Goldman Sachs Group Inc (N:GS) unveiled Thursday new initiatives aimed at retaining junior bankers, including faster promotions and encouraging mobility within the firm. The move reportedly comes as companies across a range of industries have faced desertion by junior employees.

As part of the new initiative, the bank has promised to speed up promotions for analysts to associates after their second year, with an increase in compensation. It will also eliminate some of the grunt work that is often passed on to younger employees by their seniors. After staying on board for 2 years, junior bankers will for the first time be guaranteed a rotation to another business division, the New York firm reportedly said.

“We hire a lot of young people,” David Solomon, co-head of Goldman’s investment banking division, said in an interview, according to the Wall Street Journal. “We don’t need 100% of them to decide they want to spend their whole careers at Goldman Sachs … we need a percentage of them to.”

Goldman Sachs, which hires about 2,000 new analysts each year, said that it would increase salaries for first-year analysts in the U.S. by about 20 percent, to $85,000 from $70,000, which will not be inclusive of bonuses, according to the New York Times.

“The goal of all of it is to make sure we hire the best people available to the firm and that we retain those people,” Solomon reportedly said. “It all speaks to what I say at the highest level for a continued need for us to be very thoughtful about how we manage human capital, train them, provide learning experience and how we’re transparent about their career trajectories and opportunities they have.”

Solomon also reportedly said that since the time Goldman Sachs started focusing more on keeping younger bankers happy, there have been “tangible results” in retaining people.

“We’re trying to evolve from a culture where more information that’s generic is better, to less information that actually is value-added and relevant,” Solomon said. “That’s a big cultural shift, and clients prefer it.”
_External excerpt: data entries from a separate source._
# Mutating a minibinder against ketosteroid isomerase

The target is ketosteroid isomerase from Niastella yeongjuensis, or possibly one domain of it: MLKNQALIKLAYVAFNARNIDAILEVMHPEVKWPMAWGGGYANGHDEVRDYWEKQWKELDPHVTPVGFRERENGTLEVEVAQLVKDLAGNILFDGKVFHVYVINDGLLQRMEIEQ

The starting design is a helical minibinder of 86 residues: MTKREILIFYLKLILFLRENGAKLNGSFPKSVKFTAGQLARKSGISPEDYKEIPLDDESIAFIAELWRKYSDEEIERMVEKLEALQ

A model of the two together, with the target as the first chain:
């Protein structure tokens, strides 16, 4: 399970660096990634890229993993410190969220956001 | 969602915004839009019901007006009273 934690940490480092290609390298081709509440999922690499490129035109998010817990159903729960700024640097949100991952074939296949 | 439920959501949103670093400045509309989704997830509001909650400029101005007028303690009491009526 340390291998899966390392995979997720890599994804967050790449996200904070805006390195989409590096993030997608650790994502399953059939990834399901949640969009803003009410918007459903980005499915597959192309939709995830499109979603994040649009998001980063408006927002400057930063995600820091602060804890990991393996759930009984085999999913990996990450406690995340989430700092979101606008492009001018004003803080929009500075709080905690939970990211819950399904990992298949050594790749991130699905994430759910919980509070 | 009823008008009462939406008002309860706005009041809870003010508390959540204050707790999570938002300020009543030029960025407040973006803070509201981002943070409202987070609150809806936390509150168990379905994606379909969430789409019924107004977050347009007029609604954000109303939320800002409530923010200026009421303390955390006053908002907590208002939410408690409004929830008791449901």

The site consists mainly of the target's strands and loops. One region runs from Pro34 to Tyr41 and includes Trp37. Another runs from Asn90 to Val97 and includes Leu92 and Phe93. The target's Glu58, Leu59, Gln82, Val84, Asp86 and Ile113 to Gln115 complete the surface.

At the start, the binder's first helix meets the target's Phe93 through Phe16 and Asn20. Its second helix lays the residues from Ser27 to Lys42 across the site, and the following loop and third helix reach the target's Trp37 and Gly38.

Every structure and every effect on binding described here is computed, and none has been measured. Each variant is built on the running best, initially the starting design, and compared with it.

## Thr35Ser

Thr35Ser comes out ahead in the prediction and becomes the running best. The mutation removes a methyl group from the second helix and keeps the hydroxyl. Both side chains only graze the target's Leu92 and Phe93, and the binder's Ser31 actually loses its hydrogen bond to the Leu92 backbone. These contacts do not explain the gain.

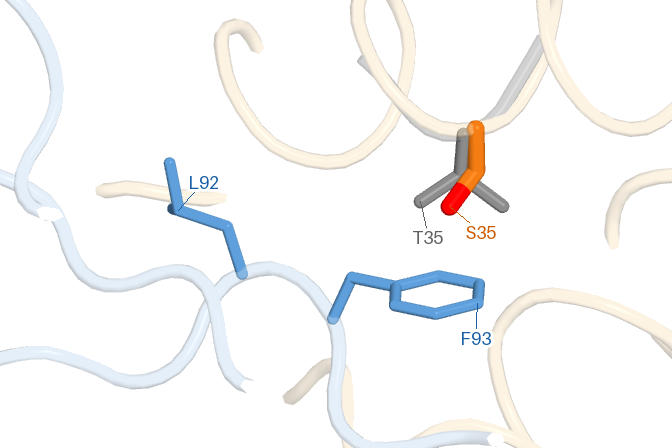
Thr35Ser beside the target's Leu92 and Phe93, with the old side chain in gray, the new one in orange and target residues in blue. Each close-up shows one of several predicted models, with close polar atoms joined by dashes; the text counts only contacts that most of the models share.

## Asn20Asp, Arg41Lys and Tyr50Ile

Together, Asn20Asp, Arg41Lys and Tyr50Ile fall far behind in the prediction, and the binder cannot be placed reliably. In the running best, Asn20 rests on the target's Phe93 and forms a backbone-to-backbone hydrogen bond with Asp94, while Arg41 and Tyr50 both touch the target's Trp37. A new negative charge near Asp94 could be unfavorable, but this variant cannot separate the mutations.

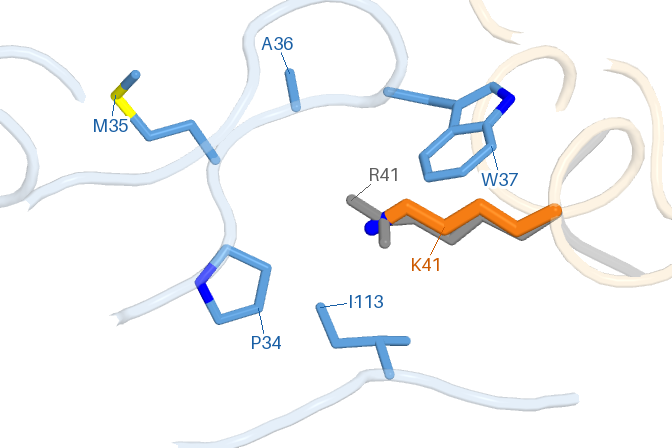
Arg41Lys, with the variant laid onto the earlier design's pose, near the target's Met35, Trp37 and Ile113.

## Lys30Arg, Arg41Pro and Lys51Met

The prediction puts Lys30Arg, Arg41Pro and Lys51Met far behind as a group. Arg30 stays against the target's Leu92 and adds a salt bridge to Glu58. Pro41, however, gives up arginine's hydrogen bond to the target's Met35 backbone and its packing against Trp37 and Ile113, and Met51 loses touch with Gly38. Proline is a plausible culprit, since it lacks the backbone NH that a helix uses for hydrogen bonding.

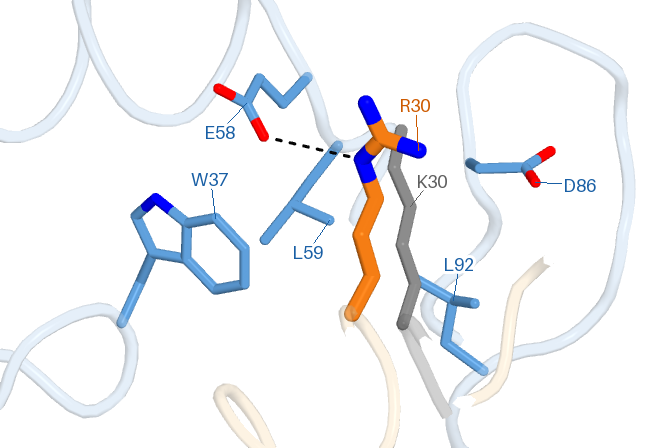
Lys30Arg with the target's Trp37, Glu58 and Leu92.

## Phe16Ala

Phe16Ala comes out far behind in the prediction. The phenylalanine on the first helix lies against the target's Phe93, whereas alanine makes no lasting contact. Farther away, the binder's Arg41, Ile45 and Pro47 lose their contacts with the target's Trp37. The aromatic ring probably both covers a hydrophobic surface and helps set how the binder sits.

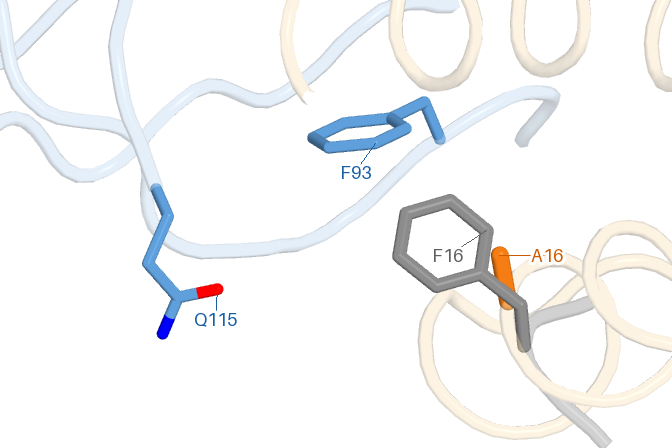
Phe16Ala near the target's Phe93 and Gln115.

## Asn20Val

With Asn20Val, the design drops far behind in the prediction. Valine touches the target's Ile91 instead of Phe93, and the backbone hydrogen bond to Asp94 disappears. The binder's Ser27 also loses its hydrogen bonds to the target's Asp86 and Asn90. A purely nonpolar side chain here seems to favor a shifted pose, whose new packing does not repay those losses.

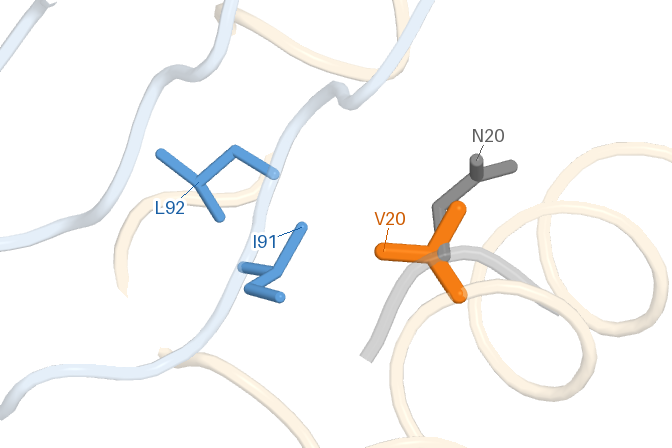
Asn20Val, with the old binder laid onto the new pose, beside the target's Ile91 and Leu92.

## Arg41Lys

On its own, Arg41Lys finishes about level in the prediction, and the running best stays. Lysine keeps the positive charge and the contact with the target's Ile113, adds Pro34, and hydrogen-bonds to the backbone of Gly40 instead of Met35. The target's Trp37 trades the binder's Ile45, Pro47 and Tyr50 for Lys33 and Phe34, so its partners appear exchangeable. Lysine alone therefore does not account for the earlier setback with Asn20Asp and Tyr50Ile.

The April death of a 22-year-old Wharton graduate working as a tech banker for Goldman Sachs in San Francisco fueled a debate over the extremely tiring demands put on young workers. Several firms have worked on policies to limit hours of junior bankers in recent years, also prompted by the 2013 death of a Bank of America Corp (N:BAC). intern.

"Despite the ebbs and flows, ups and downs, there are still a lot of people who are interested in working at Goldman Sachs," Solomon said Thursday, according to Reuters. "But in the competitive world that we live in, it's important that we don't take that for granted for one minute and that we're constantly in a position to make sure we're doing all the things we need to do to be as competitive as we can be."